• Roswell says new tennis complex would be huge boost. Neighbors don't want it.

    By: Mike Petchenik


    ATLANTA - Roswell leaders, who thought they had an ace on their hands when they proposed construction of the largest tennis facility in the country in a popular park are getting a volley back from neighbors who don’t want it there.

    Channel 2’s Mike Petchenik first broke news of the proposal Thursday morning.

    Car dealership owner Vernon Krause brought the idea to city leaders.

    “It started out an idea for a small facility that would serve underprivileged and special needs children, and it grew after a meeting with the city of Roswell,” Krause told Petchenik.

    He said the center will be named after his daughter, Angela, an avid tennis player who died from a rare form of cancer a few years ago.

    “She was just a very special child,” he said. “My wife and our remaining children wanted to do something special in her memory and to keep her legacy alive.”


    Mayor Lori Henry told Petchenik the city would lease 60 acres of Big Creek Park to Krause, who would pay for the building and hire management for the facility.

    “Big Creek was never meant to be a passive park. However, we just hadn’t had the resources to build on it.  So, now we do,” she said. “The entire facility will be available to Roswell residents at the rates we charge for other facilities in town.  So, it’s a win-win for Roswell.”

    After the announcement, Petchenik began hearing from park neighbors off Old Alabama Road and learned of a petition to stop the city from moving forward at Big Creek.  

    As of Friday afternoon, more than 6,000 people had signed it.

    “We appreciate the fact this family wants to honor their daughter. It’s admirable. Very much so,” said

    Shawn Brunner, owner of Bike Fresh, a mountain bike repair and sales shop near the park. “But we would implore them to find another place to put it.”

    Mark McCabe, who heads a group called Friends of Big Creek Park, told Petchenik he supports the project, just not the chosen locale.

    “There are other locations that are vacant right now in East Roswell that would be a good location for it.

    Just like the abandoned Super Target,” he said. “Leave the park alone so people can enjoy it the way it was meant to be, as far as we’re concerned.”

    Ryan Kramer, a member of a mountain biking group called RAMBO that has maintained trails at the park for several years, told Petchenik he’s not thrilled about seeing trees clear cut for this kind of project.

    “We have residents from kids to adults who come to enjoy the trails here at the park and it gives us an opportunity to escape the city life,” he said. 

    Roswell’s city council will meet Monday to consider a memorandum of understanding with the Krause Family Foundation for the project.

    Some are questioning the timing of the announcement, just days before the meeting.

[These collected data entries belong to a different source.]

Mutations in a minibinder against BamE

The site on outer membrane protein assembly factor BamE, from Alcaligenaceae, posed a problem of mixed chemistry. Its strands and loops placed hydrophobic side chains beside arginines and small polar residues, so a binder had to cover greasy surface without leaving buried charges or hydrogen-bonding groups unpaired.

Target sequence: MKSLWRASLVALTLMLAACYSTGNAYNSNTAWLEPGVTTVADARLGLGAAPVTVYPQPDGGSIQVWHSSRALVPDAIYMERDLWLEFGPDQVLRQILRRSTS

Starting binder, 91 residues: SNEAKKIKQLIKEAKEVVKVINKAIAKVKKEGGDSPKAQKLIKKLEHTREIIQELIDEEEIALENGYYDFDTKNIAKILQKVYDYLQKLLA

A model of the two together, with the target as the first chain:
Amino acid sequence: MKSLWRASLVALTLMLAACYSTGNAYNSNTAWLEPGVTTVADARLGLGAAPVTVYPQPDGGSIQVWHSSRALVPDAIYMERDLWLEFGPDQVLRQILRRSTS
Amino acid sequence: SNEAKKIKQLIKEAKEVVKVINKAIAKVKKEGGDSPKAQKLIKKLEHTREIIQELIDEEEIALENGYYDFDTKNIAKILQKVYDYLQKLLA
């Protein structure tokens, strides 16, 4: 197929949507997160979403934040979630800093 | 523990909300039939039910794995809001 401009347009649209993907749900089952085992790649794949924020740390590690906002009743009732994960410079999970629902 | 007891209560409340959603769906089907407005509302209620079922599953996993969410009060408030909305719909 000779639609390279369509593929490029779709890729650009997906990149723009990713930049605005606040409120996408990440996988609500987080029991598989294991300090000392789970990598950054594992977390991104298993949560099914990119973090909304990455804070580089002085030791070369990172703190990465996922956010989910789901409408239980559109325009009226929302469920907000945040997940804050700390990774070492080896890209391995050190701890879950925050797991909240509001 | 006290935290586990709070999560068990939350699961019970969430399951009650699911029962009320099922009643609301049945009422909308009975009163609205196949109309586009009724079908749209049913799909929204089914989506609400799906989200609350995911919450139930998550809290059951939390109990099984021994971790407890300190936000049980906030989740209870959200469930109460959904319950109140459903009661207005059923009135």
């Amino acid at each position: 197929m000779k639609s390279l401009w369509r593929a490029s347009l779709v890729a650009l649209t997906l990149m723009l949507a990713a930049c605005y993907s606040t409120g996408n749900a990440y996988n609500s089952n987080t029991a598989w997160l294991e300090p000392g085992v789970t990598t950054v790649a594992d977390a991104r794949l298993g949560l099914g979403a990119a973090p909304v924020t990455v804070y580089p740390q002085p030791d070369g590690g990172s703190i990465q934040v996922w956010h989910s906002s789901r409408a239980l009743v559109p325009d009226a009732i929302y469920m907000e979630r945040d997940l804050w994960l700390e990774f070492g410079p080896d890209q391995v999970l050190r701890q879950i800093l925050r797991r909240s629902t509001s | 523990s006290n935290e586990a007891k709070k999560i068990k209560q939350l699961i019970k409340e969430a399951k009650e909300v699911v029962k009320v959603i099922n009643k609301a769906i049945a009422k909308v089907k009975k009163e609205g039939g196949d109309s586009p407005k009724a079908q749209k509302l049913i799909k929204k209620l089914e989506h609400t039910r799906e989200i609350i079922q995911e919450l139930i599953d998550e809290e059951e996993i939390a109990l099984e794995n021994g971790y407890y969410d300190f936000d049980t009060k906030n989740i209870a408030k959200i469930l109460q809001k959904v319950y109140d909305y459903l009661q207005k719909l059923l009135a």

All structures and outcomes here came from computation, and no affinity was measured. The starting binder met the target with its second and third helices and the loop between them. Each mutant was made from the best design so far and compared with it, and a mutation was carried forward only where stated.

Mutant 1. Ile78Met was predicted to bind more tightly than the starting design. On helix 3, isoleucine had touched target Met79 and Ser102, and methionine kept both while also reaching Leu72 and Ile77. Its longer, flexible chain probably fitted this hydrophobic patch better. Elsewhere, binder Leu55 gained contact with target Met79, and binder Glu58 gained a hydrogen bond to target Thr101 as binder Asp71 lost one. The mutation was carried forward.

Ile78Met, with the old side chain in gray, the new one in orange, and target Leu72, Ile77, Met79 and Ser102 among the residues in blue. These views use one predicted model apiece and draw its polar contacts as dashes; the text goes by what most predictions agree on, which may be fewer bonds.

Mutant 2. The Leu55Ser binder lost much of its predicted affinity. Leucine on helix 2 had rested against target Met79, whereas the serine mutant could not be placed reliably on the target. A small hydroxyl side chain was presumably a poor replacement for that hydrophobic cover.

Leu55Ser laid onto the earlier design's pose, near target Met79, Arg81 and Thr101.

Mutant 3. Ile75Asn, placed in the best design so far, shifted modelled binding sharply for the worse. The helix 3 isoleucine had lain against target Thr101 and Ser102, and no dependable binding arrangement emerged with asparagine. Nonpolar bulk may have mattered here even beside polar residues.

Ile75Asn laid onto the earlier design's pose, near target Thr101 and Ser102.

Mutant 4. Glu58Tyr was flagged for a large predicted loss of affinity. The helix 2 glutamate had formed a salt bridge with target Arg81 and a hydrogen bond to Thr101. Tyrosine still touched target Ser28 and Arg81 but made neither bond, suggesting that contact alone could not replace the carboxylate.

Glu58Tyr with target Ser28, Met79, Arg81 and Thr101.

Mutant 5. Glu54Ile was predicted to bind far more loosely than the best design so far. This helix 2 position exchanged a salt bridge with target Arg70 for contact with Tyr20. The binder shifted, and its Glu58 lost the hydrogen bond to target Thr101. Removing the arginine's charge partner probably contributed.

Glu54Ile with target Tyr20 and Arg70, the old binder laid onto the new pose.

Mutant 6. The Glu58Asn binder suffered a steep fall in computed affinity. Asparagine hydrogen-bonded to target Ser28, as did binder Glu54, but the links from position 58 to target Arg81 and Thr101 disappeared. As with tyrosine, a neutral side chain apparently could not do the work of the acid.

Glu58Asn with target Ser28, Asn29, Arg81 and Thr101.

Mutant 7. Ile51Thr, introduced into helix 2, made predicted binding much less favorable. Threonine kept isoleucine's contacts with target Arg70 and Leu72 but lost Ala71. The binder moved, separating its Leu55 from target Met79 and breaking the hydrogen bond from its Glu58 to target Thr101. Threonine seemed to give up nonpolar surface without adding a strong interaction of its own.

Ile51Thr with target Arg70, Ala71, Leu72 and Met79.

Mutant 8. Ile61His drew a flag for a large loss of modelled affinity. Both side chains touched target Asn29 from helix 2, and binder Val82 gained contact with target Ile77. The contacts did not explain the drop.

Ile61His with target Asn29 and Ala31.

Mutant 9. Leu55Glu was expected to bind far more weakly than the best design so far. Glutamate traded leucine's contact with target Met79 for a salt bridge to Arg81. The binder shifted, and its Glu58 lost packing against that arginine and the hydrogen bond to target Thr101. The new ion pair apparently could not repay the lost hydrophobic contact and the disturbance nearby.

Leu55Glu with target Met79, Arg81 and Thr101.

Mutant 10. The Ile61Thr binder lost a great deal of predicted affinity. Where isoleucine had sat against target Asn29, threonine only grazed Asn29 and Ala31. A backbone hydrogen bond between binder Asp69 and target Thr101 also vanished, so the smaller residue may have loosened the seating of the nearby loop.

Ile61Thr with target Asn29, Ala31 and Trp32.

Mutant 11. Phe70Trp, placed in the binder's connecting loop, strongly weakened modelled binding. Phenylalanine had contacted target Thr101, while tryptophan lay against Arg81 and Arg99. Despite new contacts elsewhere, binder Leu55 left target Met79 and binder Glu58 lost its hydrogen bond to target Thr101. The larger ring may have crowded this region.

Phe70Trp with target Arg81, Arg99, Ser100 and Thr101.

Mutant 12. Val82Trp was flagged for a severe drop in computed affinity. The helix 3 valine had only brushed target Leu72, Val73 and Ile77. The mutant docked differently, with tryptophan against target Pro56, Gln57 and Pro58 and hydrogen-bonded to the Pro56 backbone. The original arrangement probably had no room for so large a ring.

    “I think it’s awful. I think it’s a disservice to the community around us,” said Brenda Golden, who lives in a nearby subdivision. “It feels like it’s behind the scenes they’ve done this and I’m thankful for anyone who has discovered the truth about this.”

    A city spokesperson sent Petchenik the following statement Friday afternoon: 

    "This proposed project is in the beginning stages. We informed the public on Thursday morning, Aug. 9 that the proposal would be included on the Monday, Aug. 13 Mayor and Council meeting agenda through press releases to the media and posting the information on our social media pages. The city’s website includes detailed information concerning the proposed project, and the city has heard from many citizens through email and on social media concerning it. We welcome residents to attend the meeting on Monday night if they would like speak in person with the Mayor and Council about this proposal."